TOS (Type of Service)  Indicates the kind or priority of the required service.

Total Length  Specifies the total length of the datagram, which can be a minimum of 576 bytes and a maximum of 65,536 bytes.

Identification  Provides information that the receiving system can use to reassemble fragmented datagrams.

Flags  The first flag bit specifies that the datagram should not be fragmented and must therefore travel over subnetworks that can handle the size without fragmenting it; the second flag bit indicates that the datagram is the last of a fragmented packet.

Fragmentation Offset  Indicates the original position of the data and is used during reassembly.

Time to Live  Originally, the time in seconds that the datagram could be in transit; if this time was exceeded, the datagram was considered lost.

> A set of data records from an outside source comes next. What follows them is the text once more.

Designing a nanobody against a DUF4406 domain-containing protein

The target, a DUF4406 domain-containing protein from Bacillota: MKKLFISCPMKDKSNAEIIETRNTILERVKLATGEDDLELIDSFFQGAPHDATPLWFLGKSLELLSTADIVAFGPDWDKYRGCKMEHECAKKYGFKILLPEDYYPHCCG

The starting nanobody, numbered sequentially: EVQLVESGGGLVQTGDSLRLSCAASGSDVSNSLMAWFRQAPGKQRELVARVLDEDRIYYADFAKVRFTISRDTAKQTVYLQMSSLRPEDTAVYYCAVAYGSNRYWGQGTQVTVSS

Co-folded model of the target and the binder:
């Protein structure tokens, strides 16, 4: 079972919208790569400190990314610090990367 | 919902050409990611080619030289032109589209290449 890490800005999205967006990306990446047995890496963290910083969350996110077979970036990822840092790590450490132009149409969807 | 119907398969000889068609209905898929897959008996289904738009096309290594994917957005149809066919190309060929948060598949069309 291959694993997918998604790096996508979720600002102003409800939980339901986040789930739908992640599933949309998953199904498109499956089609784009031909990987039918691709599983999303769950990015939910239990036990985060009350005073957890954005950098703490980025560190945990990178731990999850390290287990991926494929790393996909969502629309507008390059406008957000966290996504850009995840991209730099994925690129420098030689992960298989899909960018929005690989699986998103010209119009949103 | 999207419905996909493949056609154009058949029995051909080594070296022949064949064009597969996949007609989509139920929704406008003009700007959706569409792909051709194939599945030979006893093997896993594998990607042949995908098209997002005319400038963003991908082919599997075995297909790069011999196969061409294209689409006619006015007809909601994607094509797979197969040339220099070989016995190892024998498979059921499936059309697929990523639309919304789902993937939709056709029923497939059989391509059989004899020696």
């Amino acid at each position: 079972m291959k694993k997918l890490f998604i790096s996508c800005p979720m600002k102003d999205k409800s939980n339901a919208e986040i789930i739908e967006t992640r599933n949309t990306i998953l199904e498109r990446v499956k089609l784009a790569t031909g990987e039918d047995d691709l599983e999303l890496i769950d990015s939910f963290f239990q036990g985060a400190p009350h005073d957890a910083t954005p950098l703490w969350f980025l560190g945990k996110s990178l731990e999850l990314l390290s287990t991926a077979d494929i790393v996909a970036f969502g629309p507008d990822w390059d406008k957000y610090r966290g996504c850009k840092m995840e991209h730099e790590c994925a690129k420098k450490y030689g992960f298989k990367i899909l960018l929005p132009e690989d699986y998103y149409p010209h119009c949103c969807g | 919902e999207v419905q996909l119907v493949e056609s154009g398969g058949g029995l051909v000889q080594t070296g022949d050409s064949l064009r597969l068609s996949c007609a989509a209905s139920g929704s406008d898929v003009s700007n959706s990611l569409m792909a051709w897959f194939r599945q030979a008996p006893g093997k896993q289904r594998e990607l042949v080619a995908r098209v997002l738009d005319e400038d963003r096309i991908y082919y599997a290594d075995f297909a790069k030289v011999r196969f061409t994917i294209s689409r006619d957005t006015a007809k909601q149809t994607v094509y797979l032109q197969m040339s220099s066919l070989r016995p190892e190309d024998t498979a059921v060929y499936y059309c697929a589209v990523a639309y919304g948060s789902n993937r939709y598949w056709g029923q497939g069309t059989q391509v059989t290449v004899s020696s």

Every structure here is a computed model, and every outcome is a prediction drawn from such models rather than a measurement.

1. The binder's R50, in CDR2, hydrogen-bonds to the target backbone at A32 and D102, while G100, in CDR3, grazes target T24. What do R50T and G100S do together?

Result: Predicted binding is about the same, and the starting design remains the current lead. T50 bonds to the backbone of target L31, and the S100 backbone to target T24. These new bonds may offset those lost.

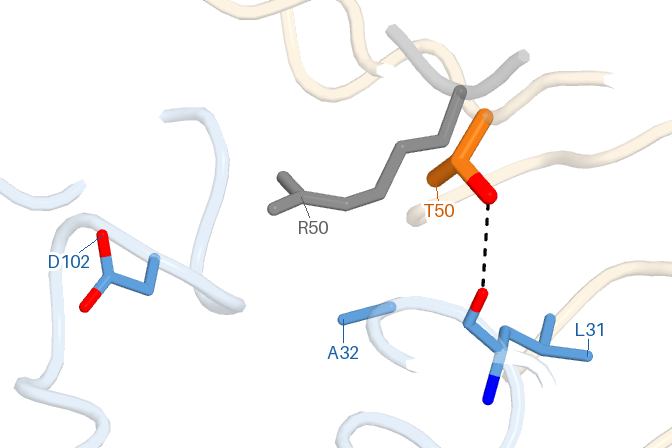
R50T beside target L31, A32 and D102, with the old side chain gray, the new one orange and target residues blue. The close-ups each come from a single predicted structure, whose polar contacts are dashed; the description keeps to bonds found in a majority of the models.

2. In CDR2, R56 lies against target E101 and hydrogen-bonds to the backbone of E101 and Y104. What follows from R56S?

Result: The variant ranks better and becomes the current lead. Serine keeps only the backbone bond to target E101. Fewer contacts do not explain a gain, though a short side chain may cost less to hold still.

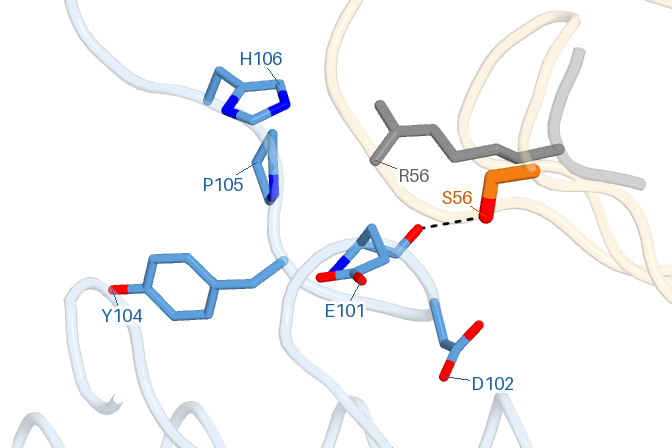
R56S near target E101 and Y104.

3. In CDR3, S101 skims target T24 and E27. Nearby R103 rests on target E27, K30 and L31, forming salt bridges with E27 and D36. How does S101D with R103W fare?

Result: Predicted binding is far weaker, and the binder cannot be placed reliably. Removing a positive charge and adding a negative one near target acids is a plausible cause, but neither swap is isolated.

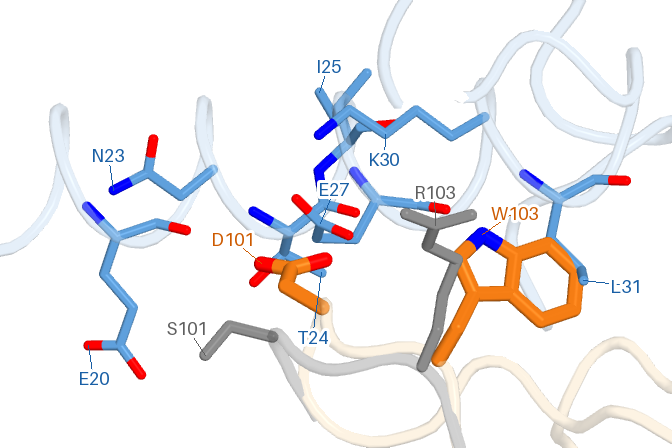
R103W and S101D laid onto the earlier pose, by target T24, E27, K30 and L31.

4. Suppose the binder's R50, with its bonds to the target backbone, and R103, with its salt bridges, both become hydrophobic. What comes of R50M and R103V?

Now interpreted as a hop count and usually set to the default value of 32 (for 32 hops), this number is decremented by each router through which the packet passes.

Protocol  Identifies the protocol type, allowing the use of non-TCP/IP protocols. A value of 6 indicates TCP, and a value of 17 indicates User Datagram Protocol (UDP).

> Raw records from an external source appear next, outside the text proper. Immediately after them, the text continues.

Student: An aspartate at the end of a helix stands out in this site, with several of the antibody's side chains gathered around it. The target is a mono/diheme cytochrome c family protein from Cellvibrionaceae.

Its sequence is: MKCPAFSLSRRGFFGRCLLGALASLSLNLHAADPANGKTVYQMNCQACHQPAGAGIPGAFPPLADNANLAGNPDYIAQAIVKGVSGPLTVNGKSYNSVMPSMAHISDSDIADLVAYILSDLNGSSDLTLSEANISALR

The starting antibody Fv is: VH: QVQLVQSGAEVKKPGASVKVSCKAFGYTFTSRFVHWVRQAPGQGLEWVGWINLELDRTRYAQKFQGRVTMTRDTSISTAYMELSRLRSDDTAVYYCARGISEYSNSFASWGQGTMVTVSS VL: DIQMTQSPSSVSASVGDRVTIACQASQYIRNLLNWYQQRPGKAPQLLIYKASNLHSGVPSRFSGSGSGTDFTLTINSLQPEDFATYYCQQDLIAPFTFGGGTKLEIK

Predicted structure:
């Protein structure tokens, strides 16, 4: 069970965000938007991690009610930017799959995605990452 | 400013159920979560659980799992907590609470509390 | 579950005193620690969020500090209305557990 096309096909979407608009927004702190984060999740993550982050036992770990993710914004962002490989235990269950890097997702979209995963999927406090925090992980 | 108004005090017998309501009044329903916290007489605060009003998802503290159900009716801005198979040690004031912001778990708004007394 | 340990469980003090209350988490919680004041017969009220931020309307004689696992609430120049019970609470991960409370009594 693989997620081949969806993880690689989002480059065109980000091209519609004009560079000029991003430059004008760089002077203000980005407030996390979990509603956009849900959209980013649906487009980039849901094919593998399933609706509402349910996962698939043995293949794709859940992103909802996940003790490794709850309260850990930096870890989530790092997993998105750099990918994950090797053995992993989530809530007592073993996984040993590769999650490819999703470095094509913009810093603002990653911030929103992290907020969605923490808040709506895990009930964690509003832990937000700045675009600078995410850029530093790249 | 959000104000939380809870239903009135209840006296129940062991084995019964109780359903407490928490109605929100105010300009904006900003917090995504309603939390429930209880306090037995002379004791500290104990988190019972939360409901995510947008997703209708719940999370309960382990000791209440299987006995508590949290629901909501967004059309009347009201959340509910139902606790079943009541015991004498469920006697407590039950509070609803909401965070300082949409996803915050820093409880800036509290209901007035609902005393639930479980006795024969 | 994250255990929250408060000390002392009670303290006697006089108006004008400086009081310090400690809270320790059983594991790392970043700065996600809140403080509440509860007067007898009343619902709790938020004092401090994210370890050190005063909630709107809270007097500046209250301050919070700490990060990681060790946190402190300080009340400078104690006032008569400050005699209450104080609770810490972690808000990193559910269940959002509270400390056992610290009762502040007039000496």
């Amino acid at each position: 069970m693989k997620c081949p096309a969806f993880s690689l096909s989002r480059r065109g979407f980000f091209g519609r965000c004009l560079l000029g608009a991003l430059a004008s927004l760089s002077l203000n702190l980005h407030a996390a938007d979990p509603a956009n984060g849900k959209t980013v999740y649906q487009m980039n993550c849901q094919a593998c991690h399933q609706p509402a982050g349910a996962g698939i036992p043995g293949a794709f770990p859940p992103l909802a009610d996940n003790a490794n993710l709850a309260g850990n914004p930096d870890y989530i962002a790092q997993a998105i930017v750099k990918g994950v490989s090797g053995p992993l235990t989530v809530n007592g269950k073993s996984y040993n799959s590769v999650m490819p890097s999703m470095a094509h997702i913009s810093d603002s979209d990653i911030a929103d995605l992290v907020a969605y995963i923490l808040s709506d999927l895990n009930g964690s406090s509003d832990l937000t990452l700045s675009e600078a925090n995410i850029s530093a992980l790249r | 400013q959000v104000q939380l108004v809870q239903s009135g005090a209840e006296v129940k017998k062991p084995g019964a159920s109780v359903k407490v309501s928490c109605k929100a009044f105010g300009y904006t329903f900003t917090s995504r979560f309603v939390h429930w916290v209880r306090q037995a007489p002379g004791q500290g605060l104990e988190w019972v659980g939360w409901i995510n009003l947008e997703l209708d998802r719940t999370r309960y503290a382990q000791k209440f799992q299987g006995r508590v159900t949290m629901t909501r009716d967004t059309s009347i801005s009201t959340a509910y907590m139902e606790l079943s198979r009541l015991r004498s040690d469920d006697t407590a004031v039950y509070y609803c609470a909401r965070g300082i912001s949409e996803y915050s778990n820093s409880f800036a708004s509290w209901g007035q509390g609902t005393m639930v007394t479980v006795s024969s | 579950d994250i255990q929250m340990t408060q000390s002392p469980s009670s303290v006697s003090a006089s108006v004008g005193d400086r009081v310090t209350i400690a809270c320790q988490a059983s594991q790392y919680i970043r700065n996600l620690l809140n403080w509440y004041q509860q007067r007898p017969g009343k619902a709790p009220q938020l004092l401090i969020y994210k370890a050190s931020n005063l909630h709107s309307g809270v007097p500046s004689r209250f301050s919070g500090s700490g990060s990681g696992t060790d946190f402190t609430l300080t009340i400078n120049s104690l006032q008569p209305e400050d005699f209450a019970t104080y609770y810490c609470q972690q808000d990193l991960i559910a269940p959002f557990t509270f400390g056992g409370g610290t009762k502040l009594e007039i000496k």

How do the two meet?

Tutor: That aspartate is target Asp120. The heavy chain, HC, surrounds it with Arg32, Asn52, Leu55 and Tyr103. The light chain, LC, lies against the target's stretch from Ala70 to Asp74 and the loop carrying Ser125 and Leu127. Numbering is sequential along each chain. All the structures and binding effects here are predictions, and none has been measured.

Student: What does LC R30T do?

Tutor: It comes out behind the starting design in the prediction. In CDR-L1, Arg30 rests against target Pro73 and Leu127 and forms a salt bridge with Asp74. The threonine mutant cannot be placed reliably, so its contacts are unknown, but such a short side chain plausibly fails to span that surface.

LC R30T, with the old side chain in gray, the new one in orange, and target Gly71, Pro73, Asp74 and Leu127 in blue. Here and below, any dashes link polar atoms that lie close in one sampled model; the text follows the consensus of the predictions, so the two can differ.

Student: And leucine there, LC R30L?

Header Checksum  An error-checking value that is recalculated at each stopover point; necessary because certain fields change.

TCP Header  The header added by the TCP part of the protocol suite.

The data in the packet immediately follows this header information.

Gateways and Routing

As you already know, routing is the process of getting your data from point A to point B. Routing datagrams is similar to driving a car. Before you drive off to your destination, you determine which roads you will take to get there. And sometimes along the way, you may change your mind and alter your route.

The IP portion of the TCP/IP protocol inserts its header in the datagram, but before the datagram can begin its journey, IP determines whether it knows the destination. If it does know it, IP sends the datagram on its way. If it doesn’t know and can’t find out, IP sends the datagram to the host’s default gateway.

Each host on a TCP/IP network has a default gateway, an off-ramp for datagrams not destined for the local network. They’re going somewhere else, and the gateway’s job is to forward them to that destination if it knows where it is. Each gateway has a defined set of routing tables that tell the gateway the route to specific destinations.

Because gateways don’t know the location of every IP address, they have their own gateways that act just like any TCP/IP host. In the event that the first gateway doesn’t know the way to the destination, it forwards the datagram to its own gateway. This forwarding, or routing, continues until the datagram reaches its destination. The entire path to the destination is known as the route.

Datagrams intended for the same destination may actually take different routes to get there. Many variables determine the route. For example, overloaded gateways may not respond in a timely manner or may simply refuse to route traffic, and so they time out. That time-out causes the sending gateway to seek an alternate route for the datagram.

Routes can be predefined and made static, and alternate routes can be predefined, providing a maximum probability that your datagrams travel via the shortest and fastest route.